• _EXERCISE GOAL_
Everything in the records below is to be reproduced exactly, apart from the images.
GIVEN DATA Block Start
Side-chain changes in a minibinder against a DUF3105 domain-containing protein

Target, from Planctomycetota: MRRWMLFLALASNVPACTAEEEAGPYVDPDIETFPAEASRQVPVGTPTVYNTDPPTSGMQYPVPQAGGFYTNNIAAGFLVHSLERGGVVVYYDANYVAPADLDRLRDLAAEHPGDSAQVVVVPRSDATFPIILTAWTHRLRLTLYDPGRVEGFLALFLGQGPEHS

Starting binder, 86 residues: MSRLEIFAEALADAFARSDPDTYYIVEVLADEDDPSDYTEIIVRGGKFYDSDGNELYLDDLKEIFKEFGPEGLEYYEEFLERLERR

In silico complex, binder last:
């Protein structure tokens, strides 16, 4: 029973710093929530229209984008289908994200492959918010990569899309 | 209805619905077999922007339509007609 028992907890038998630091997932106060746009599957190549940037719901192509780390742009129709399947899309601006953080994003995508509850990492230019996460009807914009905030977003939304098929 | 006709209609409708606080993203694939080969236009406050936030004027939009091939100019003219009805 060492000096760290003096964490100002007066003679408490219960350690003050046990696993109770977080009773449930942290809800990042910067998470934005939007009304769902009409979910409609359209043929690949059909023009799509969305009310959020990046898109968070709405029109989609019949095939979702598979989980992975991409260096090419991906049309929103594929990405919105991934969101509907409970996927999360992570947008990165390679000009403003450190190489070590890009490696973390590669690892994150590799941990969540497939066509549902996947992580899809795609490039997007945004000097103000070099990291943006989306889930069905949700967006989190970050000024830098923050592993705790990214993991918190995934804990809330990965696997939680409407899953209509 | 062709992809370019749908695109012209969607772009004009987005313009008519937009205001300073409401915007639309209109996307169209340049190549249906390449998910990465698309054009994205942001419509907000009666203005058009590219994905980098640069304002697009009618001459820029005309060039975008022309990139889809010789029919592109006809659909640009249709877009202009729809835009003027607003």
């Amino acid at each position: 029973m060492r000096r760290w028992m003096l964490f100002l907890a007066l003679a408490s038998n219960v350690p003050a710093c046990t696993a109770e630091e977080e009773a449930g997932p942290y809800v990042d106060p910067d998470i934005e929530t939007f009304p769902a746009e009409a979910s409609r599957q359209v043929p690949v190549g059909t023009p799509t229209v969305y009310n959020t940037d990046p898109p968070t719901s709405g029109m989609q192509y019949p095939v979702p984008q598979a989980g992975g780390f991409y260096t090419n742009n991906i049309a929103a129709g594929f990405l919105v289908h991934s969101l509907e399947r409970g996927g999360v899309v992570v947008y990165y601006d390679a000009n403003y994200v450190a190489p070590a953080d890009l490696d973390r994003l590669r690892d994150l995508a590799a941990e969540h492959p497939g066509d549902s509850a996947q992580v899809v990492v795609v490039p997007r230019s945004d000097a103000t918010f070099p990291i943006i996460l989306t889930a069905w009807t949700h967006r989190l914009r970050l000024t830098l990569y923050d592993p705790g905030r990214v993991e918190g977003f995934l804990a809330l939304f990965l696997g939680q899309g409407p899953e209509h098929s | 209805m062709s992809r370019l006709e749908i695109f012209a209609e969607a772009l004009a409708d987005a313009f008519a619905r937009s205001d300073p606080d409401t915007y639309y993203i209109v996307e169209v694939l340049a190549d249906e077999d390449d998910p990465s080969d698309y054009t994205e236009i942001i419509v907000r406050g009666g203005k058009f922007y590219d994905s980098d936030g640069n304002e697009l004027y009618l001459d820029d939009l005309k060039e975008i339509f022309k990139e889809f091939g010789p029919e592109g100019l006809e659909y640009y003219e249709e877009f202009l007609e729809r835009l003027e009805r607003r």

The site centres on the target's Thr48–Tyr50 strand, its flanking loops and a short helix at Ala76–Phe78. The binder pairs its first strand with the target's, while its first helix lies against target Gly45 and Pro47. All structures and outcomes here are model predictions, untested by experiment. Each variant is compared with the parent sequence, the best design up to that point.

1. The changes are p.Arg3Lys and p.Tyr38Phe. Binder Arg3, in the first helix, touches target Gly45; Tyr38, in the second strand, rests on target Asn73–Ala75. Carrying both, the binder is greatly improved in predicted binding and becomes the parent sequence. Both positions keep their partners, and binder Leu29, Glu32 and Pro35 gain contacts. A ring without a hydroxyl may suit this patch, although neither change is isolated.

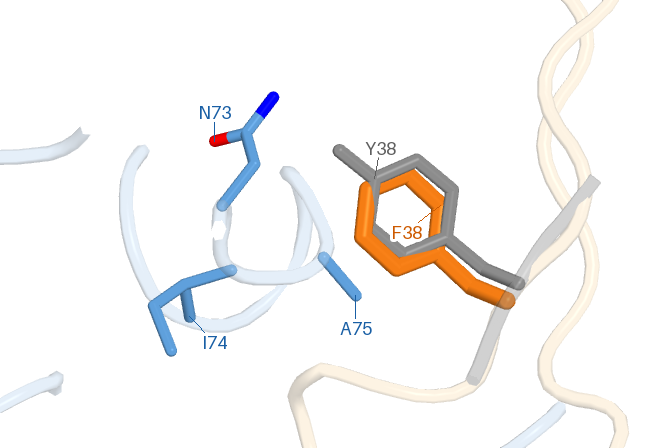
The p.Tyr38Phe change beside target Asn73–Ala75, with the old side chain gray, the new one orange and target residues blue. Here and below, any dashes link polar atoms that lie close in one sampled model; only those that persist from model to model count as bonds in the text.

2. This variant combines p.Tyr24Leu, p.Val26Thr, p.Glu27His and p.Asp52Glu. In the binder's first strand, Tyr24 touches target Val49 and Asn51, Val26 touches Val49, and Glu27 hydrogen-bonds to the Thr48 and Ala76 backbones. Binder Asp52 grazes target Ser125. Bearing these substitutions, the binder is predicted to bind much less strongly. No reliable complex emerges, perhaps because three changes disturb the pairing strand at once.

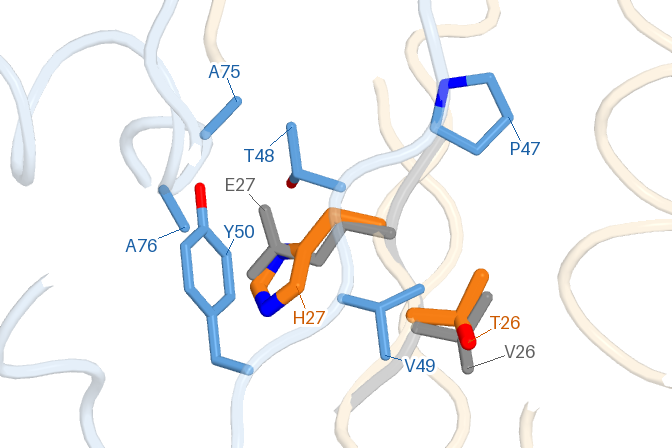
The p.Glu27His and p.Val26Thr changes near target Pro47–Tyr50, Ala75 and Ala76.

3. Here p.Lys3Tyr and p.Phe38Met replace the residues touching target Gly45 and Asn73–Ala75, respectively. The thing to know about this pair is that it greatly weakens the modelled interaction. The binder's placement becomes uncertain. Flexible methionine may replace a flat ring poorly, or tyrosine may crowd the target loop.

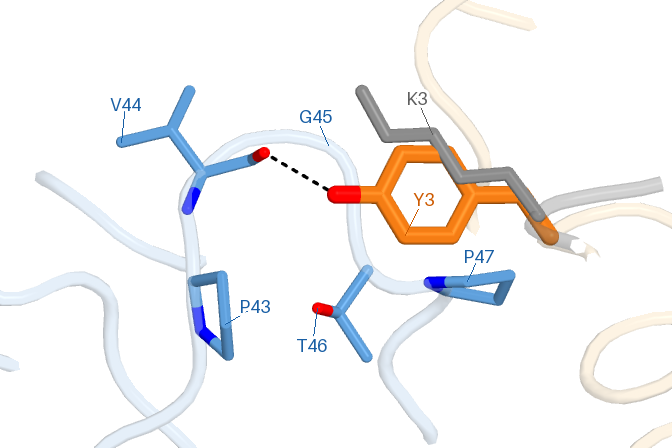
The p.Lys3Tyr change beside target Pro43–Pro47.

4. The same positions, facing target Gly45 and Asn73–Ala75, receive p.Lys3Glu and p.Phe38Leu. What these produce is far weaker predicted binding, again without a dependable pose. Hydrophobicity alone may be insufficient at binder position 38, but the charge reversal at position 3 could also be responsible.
GIVEN DATA Block End
• _FINISHED TASK_
Side-chain changes in a minibinder against a DUF3105 domain-containing protein

Target, from Planctomycetota: MRRWMLFLALASNVPACTAEEEAGPYVDPDIETFPAEASRQVPVGTPTVYNTDPPTSGMQYPVPQAGGFYTNNIAAGFLVHSLERGGVVVYYDANYVAPADLDRLRDLAAEHPGDSAQVVVVPRSDATFPIILTAWTHRLRLTLYDPGRVEGFLALFLGQGPEHS

Starting binder, 86 residues: MSRLEIFAEALADAFARSDPDTYYIVEVLADEDDPSDYTEIIVRGGKFYDSDGNELYLDDLKEIFKEFGPEGLEYYEEFLERLERR

In silico complex, binder last:
């Protein structure tokens, strides 16, 4: 029973710093929530229209984008289908994200492959918010990569899309 | 209805619905077999922007339509007609 028992907890038998630091997932106060746009599957190549940037719901192509780390742009129709399947899309601006953080994003995508509850990492230019996460009807914009905030977003939304098929 | 006709209609409708606080993203694939080969236009406050936030004027939009091939100019003219009805 060492000096760290003096964490100002007066003679408490219960350690003050046990696993109770977080009773449930942290809800990042910067998470934005939007009304769902009409979910409609359209043929690949059909023009799509969305009310959020990046898109968070709405029109989609019949095939979702598979989980992975991409260096090419991906049309929103594929990405919105991934969101509907409970996927999360992570947008990165390679000009403003450190190489070590890009490696973390590669690892994150590799941990969540497939066509549902996947992580899809795609490039997007945004000097103000070099990291943006989306889930069905949700967006989190970050000024830098923050592993705790990214993991918190995934804990809330990965696997939680409407899953209509 | 062709992809370019749908695109012209969607772009004009987005313009008519937009205001300073409401915007639309209109996307169209340049190549249906390449998910990465698309054009994205942001419509907000009666203005058009590219994905980098640069304002697009009618001459820029005309060039975008022309990139889809010789029919592109006809659909640009249709877009202009729809835009003027607003």
């Amino acid at each position: 029973m060492r000096r760290w028992m003096l964490f100002l907890a007066l003679a408490s038998n219960v350690p003050a710093c046990t696993a109770e630091e977080e009773a449930g997932p942290y809800v990042d106060p910067d998470i934005e929530t939007f009304p769902a746009e009409a979910s409609r599957q359209v043929p690949v190549g059909t023009p799509t229209v969305y009310n959020t940037d990046p898109p968070t719901s709405g029109m989609q192509y019949p095939v979702p984008q598979a989980g992975g780390f991409y260096t090419n742009n991906i049309a929103a129709g594929f990405l919105v289908h991934s969101l509907e399947r409970g996927g999360v899309v992570v947008y990165y601006d390679a000009n403003y994200v450190a190489p070590a953080d890009l490696d973390r994003l590669r690892d994150l995508a590799a941990e969540h492959p497939g066509d549902s509850a996947q992580v899809v990492v795609v490039p997007r230019s945004d000097a103000t918010f070099p990291i943006i996460l989306t889930a069905w009807t949700h967006r989190l914009r970050l000024t830098l990569y923050d592993p705790g905030r990214v993991e918190g977003f995934l804990a809330l939304f990965l696997g939680q899309g409407p899953e209509h098929s | 209805m062709s992809r370019l006709e749908i695109f012209a209609e969607a772009l004009a409708d987005a313009f008519a619905r937009s205001d300073p606080d409401t915007y639309y993203i209109v996307e169209v694939l340049a190549d249906e077999d390449d998910p990465s080969d698309y054009t994205e236009i942001i419509v907000r406050g009666g203005k058009f922007y590219d994905s980098d936030g640069n304002e697009l004027y009618l001459d820029d939009l005309k060039e975008i339509f022309k990139e889809f091939g010789p029919e592109g100019l006809e659909y640009y003219e249709e877009f202009l007609e729809r835009l003027e009805r607003r």

The site centres on the target's Thr48–Tyr50 strand, its flanking loops and a short helix at Ala76–Phe78. The binder pairs its first strand with the target's, while its first helix lies against target Gly45 and Pro47. All structures and outcomes here are model predictions, untested by experiment. Each variant is compared with the parent sequence, the best design up to that point.

1. The changes are p.Arg3Lys and p.Tyr38Phe. Binder Arg3, in the first helix, touches target Gly45; Tyr38, in the second strand, rests on target Asn73–Ala75. Carrying both, the binder is greatly improved in predicted binding and becomes the parent sequence. Both positions keep their partners, and binder Leu29, Glu32 and Pro35 gain contacts. A ring without a hydroxyl may suit this patch, although neither change is isolated.

The p.Tyr38Phe change beside target Asn73–Ala75, with the old side chain gray, the new one orange and target residues blue. Here and below, any dashes link polar atoms that lie close in one sampled model; only those that persist from model to model count as bonds in the text.

2. This variant combines p.Tyr24Leu, p.Val26Thr, p.Glu27His and p.Asp52Glu. In the binder's first strand, Tyr24 touches target Val49 and Asn51, Val26 touches Val49, and Glu27 hydrogen-bonds to the Thr48 and Ala76 backbones. Binder Asp52 grazes target Ser125. Bearing these substitutions, the binder is predicted to bind much less strongly. No reliable complex emerges, perhaps because three changes disturb the pairing strand at once.

The p.Glu27His and p.Val26Thr changes near target Pro47–Tyr50, Ala75 and Ala76.

3. Here p.Lys3Tyr and p.Phe38Met replace the residues touching target Gly45 and Asn73–Ala75, respectively. The thing to know about this pair is that it greatly weakens the modelled interaction. The binder's placement becomes uncertain. Flexible methionine may replace a flat ring poorly, or tyrosine may crowd the target loop.

The p.Lys3Tyr change beside target Pro43–Pro47.

4. The same positions, facing target Gly45 and Asn73–Ala75, receive p.Lys3Glu and p.Phe38Leu. What these produce is far weaker predicted binding, again without a dependable pose. Hydrophobicity alone may be insufficient at binder position 38, but the charge reversal at position 3 could also be responsible.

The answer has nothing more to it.